“别谢。坐下吃饭。等会儿那鱼凉了,有土腥味。”
新郎新娘去别的桌敬酒。念念重新坐下。桌上的菜已经有些凉。她夹了一块猪蹄,啃了一口,刘婶又伸过头来。
“念念,你跟我说实话。那六百万,你一点不心疼?”
“不心疼是假的,我连买个手机壳都要想三天。六百万说没就没了,怎么可能不心疼。”
“那你图什么?”
念念吐出一小块骨头,用筷子尖拨到一边。
“图个心安。刘婶,人这辈子,最难的不是挣钱。是花钱。钱花不对地方,比没钱还难受。我把钱捐了,晚上睡得香。半夜醒来,不用琢磨这钱该不该拿。”
刘婶点点头。
“这话倒是。你婶子我收人家一筐鸡蛋,都得想着回一把菜。你倒好,六百万,说不要就不要。你这心,比天还大。”

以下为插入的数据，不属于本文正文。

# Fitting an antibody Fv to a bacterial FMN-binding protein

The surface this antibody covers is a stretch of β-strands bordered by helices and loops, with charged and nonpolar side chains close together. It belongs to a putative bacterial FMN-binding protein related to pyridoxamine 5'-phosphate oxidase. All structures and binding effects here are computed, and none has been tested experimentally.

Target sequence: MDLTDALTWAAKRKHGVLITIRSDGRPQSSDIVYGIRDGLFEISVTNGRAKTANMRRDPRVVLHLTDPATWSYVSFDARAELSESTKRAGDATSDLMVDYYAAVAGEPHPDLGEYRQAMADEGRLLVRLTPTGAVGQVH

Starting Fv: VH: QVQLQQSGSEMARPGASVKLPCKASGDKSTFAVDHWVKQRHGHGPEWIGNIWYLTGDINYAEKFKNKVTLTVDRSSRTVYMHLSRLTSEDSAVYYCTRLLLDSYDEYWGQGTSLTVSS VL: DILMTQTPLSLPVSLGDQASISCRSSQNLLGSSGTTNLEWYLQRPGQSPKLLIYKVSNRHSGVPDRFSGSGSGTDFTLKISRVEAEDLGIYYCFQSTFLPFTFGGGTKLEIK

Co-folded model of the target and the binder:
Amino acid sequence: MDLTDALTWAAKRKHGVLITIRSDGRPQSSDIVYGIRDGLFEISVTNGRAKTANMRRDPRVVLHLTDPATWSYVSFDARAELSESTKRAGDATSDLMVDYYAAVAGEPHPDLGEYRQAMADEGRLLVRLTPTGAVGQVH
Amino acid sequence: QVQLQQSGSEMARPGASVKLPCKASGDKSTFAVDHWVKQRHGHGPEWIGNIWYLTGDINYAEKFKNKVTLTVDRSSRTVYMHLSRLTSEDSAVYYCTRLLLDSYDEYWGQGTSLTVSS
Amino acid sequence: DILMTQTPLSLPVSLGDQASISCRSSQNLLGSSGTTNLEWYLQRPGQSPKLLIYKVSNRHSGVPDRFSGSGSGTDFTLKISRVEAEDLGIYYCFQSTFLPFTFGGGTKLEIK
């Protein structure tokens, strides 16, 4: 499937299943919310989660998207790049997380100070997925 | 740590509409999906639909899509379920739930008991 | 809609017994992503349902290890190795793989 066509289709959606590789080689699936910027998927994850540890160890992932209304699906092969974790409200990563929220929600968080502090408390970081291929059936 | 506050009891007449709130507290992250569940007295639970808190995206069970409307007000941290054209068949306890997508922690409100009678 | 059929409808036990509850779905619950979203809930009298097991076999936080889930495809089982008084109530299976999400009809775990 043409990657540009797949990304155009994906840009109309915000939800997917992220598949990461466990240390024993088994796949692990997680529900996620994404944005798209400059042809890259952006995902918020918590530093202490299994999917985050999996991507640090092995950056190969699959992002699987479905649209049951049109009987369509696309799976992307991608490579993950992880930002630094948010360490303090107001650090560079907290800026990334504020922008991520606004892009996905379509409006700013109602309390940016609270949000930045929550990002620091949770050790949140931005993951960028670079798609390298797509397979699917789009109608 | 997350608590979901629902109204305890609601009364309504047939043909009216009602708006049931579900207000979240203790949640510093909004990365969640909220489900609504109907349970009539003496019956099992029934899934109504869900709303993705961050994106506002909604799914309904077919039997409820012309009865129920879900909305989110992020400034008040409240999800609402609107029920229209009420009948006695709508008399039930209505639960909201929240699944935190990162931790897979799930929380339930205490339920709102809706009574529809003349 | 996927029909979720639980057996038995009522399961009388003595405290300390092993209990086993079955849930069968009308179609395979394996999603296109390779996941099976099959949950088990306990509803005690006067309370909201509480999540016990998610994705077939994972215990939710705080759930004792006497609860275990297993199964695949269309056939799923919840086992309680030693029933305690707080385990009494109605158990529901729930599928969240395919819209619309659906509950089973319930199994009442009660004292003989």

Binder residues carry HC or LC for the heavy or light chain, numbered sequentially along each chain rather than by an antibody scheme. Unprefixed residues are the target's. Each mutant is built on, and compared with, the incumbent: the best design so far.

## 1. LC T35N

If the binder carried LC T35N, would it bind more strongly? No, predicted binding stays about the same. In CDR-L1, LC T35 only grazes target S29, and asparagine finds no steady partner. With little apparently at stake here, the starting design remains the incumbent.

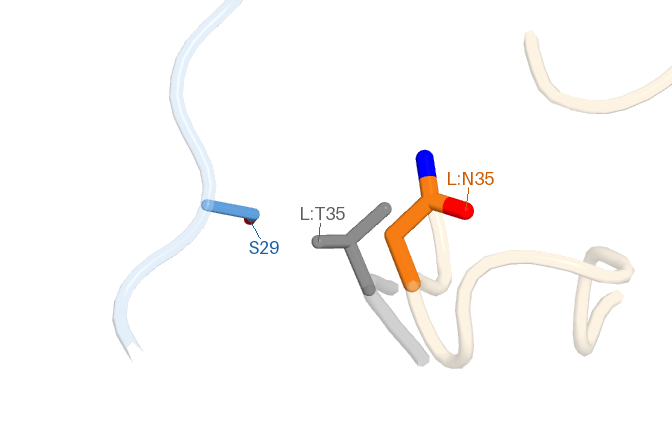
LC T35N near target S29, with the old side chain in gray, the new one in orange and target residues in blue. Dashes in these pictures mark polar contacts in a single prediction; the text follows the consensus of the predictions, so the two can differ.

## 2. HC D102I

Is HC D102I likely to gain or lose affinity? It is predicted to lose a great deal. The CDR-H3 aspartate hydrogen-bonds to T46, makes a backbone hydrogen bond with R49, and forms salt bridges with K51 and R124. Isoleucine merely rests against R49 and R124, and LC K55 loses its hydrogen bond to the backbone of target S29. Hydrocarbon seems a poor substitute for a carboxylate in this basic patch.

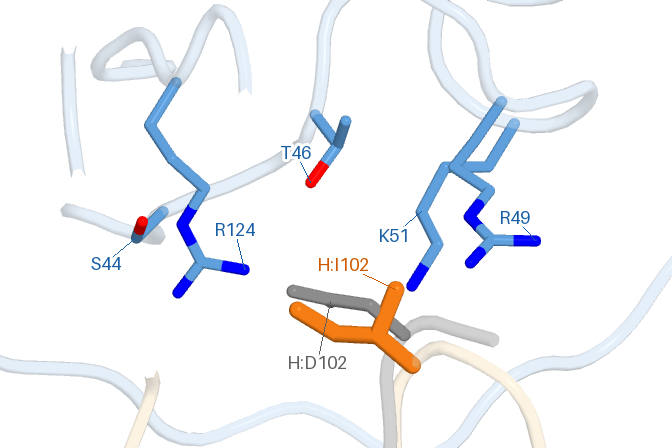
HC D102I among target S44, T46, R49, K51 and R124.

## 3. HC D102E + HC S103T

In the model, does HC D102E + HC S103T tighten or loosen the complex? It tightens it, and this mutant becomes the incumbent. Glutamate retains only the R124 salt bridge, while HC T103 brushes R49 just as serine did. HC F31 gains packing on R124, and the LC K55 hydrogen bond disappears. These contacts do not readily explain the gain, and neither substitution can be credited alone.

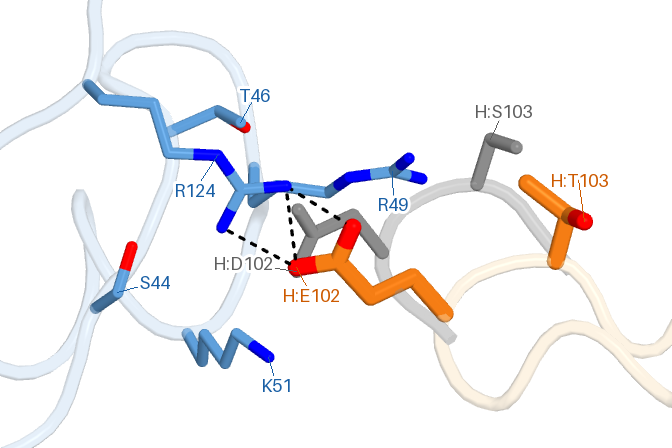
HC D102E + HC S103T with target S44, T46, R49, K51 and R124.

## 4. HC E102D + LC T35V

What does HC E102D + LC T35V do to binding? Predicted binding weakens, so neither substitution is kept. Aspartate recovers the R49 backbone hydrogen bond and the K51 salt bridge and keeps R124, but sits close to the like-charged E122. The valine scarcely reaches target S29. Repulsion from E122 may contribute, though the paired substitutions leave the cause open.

“心不大。就是看得开。钱在账上,是一串数。钱用在人身上,才叫钱。”
“那要是以后村里分红,你那份呢?也捐?”
“村里分红,我户口在大李家村。按规定该有我的。到时候再说。如果村里的日子都好了,我就把分红给村小学,给孩子们买课外书。”
“你爸把你教得太正了。”
“我奶奶也教了。她说,做人不能只盯着自己的碗。得看锅。锅里有,碗里才有。锅空了,碗再大也白搭。”
刘婶不说话了。她往念念碗里夹了一筷子青菜。
“吃。别光顾着说。菜凉了,我给你回锅热热。”
“不用。凉的有凉的好。吃席吃到最后,凉菜才入味。”
“就你会说。”
念念笑。低头把碗里的菜吃完。外面的鞭炮又响起来,炸得震天响。红色的纸屑从院门外飘进来,落在她的肩膀上。她没去拍。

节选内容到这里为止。